▸ **RECORDS FOR THIS EXERCISE**
- - - - -

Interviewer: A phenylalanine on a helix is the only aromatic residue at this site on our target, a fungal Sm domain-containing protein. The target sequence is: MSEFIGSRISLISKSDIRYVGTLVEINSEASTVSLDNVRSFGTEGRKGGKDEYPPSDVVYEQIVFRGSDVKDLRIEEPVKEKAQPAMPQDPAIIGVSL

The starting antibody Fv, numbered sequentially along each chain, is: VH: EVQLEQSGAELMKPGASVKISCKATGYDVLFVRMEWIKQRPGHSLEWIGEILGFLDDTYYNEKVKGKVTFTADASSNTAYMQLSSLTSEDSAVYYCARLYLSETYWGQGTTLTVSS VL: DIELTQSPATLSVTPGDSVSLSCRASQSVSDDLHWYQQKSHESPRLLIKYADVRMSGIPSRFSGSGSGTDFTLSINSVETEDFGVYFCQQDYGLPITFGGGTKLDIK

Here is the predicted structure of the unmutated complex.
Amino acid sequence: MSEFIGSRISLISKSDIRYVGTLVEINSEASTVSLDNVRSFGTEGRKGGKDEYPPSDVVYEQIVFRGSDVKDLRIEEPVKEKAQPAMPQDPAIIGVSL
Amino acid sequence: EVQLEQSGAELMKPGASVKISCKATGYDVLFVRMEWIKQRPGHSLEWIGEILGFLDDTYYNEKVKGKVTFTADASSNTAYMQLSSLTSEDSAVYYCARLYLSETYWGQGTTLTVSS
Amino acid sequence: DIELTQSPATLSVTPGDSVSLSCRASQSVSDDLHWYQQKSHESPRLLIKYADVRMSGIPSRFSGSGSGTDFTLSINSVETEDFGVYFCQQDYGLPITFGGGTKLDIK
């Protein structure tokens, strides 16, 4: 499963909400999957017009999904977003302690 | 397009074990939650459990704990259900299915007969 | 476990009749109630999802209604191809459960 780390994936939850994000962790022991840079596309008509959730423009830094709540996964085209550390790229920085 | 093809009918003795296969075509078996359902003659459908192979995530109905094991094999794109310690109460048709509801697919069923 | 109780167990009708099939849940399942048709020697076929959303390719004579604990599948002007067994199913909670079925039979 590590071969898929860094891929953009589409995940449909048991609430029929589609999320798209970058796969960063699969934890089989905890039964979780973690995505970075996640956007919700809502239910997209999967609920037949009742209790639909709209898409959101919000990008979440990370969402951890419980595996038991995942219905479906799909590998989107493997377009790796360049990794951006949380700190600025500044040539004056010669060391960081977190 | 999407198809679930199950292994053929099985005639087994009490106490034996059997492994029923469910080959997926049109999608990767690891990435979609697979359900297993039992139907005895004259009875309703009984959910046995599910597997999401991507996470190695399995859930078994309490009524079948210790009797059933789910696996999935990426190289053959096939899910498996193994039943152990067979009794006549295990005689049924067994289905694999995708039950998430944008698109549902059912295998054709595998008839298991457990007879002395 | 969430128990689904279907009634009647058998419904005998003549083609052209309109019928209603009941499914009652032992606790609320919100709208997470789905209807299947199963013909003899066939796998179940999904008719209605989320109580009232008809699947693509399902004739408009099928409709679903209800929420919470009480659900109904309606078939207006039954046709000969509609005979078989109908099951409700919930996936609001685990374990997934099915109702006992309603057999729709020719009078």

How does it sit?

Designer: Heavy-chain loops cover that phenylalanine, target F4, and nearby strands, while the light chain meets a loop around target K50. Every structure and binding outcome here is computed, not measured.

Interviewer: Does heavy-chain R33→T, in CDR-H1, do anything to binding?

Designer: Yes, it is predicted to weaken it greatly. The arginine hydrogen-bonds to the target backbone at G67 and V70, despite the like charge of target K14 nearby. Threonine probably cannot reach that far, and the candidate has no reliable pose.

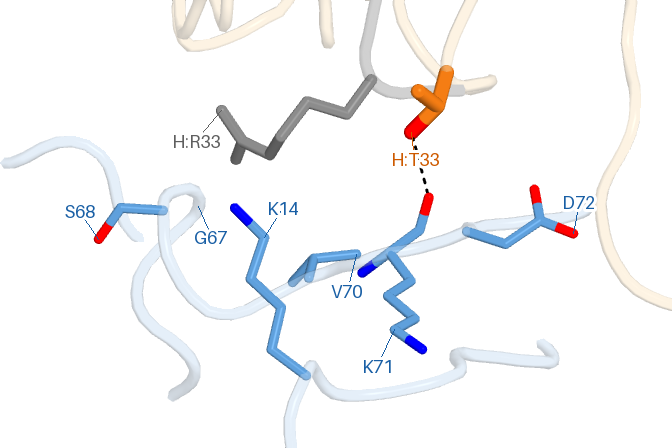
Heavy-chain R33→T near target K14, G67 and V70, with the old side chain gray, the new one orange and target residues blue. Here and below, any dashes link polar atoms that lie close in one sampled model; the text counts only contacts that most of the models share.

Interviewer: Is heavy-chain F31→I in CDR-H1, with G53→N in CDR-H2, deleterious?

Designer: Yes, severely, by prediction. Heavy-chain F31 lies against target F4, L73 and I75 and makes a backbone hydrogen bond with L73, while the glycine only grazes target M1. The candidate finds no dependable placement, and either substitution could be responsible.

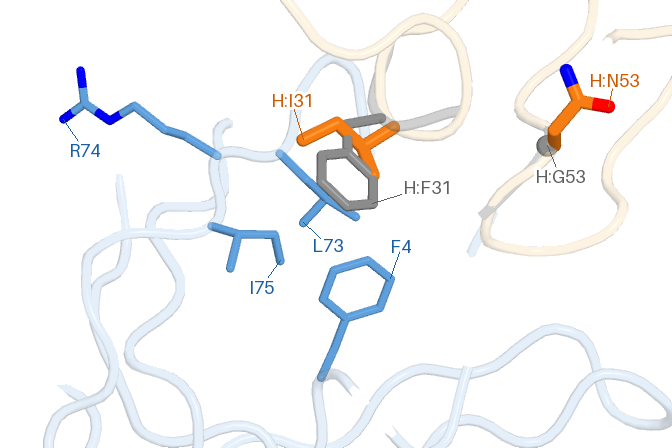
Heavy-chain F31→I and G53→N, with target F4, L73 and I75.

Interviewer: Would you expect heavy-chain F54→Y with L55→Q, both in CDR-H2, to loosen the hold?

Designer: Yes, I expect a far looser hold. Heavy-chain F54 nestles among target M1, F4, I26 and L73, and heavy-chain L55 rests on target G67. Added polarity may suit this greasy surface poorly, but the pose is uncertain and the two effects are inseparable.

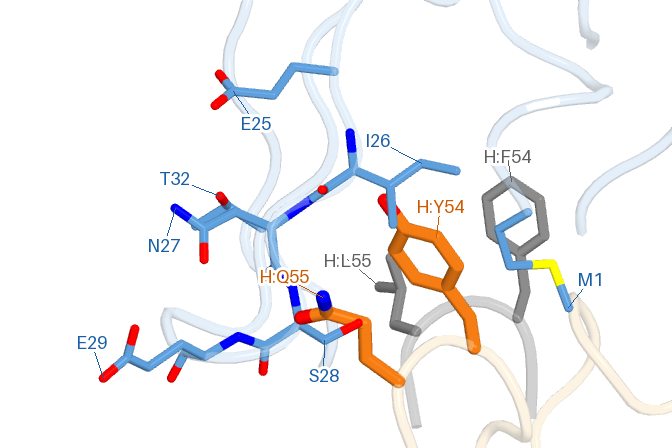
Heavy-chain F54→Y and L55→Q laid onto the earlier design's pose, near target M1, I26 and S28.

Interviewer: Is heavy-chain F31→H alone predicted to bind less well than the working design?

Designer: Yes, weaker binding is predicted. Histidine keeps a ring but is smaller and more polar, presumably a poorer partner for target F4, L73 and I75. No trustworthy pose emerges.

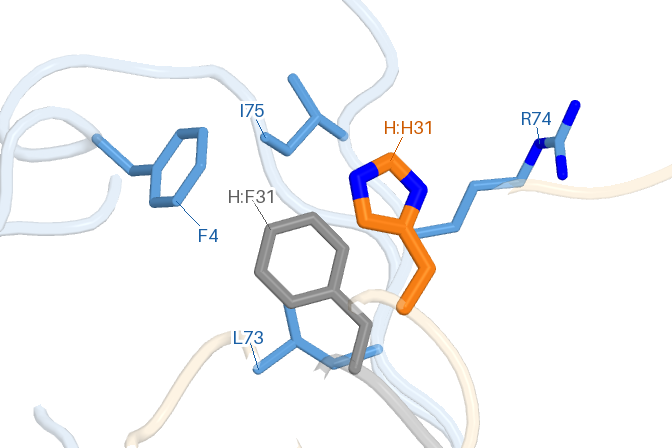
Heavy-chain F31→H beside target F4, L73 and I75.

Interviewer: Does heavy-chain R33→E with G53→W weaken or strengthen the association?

- - - - -

▸ **WORK TASK**
Reproduce the data verbatim and omit each image.

▸ **YOUR RESPONSE**
Interviewer: A phenylalanine on a helix is the only aromatic residue at this site on our target, a fungal Sm domain-containing protein. The target sequence is: MSEFIGSRISLISKSDIRYVGTLVEINSEASTVSLDNVRSFGTEGRKGGKDEYPPSDVVYEQIVFRGSDVKDLRIEEPVKEKAQPAMPQDPAIIGVSL

The starting antibody Fv, numbered sequentially along each chain, is: VH: EVQLEQSGAELMKPGASVKISCKATGYDVLFVRMEWIKQRPGHSLEWIGEILGFLDDTYYNEKVKGKVTFTADASSNTAYMQLSSLTSEDSAVYYCARLYLSETYWGQGTTLTVSS VL: DIELTQSPATLSVTPGDSVSLSCRASQSVSDDLHWYQQKSHESPRLLIKYADVRMSGIPSRFSGSGSGTDFTLSINSVETEDFGVYFCQQDYGLPITFGGGTKLDIK

Here is the predicted structure of the unmutated complex.
Amino acid sequence: MSEFIGSRISLISKSDIRYVGTLVEINSEASTVSLDNVRSFGTEGRKGGKDEYPPSDVVYEQIVFRGSDVKDLRIEEPVKEKAQPAMPQDPAIIGVSL
Amino acid sequence: EVQLEQSGAELMKPGASVKISCKATGYDVLFVRMEWIKQRPGHSLEWIGEILGFLDDTYYNEKVKGKVTFTADASSNTAYMQLSSLTSEDSAVYYCARLYLSETYWGQGTTLTVSS
Amino acid sequence: DIELTQSPATLSVTPGDSVSLSCRASQSVSDDLHWYQQKSHESPRLLIKYADVRMSGIPSRFSGSGSGTDFTLSINSVETEDFGVYFCQQDYGLPITFGGGTKLDIK
């Protein structure tokens, strides 16, 4: 499963909400999957017009999904977003302690 | 397009074990939650459990704990259900299915007969 | 476990009749109630999802209604191809459960 780390994936939850994000962790022991840079596309008509959730423009830094709540996964085209550390790229920085 | 093809009918003795296969075509078996359902003659459908192979995530109905094991094999794109310690109460048709509801697919069923 | 109780167990009708099939849940399942048709020697076929959303390719004579604990599948002007067994199913909670079925039979 590590071969898929860094891929953009589409995940449909048991609430029929589609999320798209970058796969960063699969934890089989905890039964979780973690995505970075996640956007919700809502239910997209999967609920037949009742209790639909709209898409959101919000990008979440990370969402951890419980595996038991995942219905479906799909590998989107493997377009790796360049990794951006949380700190600025500044040539004056010669060391960081977190 | 999407198809679930199950292994053929099985005639087994009490106490034996059997492994029923469910080959997926049109999608990767690891990435979609697979359900297993039992139907005895004259009875309703009984959910046995599910597997999401991507996470190695399995859930078994309490009524079948210790009797059933789910696996999935990426190289053959096939899910498996193994039943152990067979009794006549295990005689049924067994289905694999995708039950998430944008698109549902059912295998054709595998008839298991457990007879002395 | 969430128990689904279907009634009647058998419904005998003549083609052209309109019928209603009941499914009652032992606790609320919100709208997470789905209807299947199963013909003899066939796998179940999904008719209605989320109580009232008809699947693509399902004739408009099928409709679903209800929420919470009480659900109904309606078939207006039954046709000969509609005979078989109908099951409700919930996936609001685990374990997934099915109702006992309603057999729709020719009078």

How does it sit?

Designer: Heavy-chain loops cover that phenylalanine, target F4, and nearby strands, while the light chain meets a loop around target K50. Every structure and binding outcome here is computed, not measured.

Interviewer: Does heavy-chain R33→T, in CDR-H1, do anything to binding?

Designer: Yes, it is predicted to weaken it greatly. The arginine hydrogen-bonds to the target backbone at G67 and V70, despite the like charge of target K14 nearby. Threonine probably cannot reach that far, and the candidate has no reliable pose.

Heavy-chain R33→T near target K14, G67 and V70, with the old side chain gray, the new one orange and target residues blue. Here and below, any dashes link polar atoms that lie close in one sampled model; the text counts only contacts that most of the models share.

Interviewer: Is heavy-chain F31→I in CDR-H1, with G53→N in CDR-H2, deleterious?

Designer: Yes, severely, by prediction. Heavy-chain F31 lies against target F4, L73 and I75 and makes a backbone hydrogen bond with L73, while the glycine only grazes target M1. The candidate finds no dependable placement, and either substitution could be responsible.

Heavy-chain F31→I and G53→N, with target F4, L73 and I75.

Interviewer: Would you expect heavy-chain F54→Y with L55→Q, both in CDR-H2, to loosen the hold?

Designer: Yes, I expect a far looser hold. Heavy-chain F54 nestles among target M1, F4, I26 and L73, and heavy-chain L55 rests on target G67. Added polarity may suit this greasy surface poorly, but the pose is uncertain and the two effects are inseparable.

Heavy-chain F54→Y and L55→Q laid onto the earlier design's pose, near target M1, I26 and S28.

Interviewer: Is heavy-chain F31→H alone predicted to bind less well than the working design?

Designer: Yes, weaker binding is predicted. Histidine keeps a ring but is smaller and more polar, presumably a poorer partner for target F4, L73 and I75. No trustworthy pose emerges.

Heavy-chain F31→H beside target F4, L73 and I75.

Interviewer: Does heavy-chain R33→E with G53→W weaken or strengthen the association?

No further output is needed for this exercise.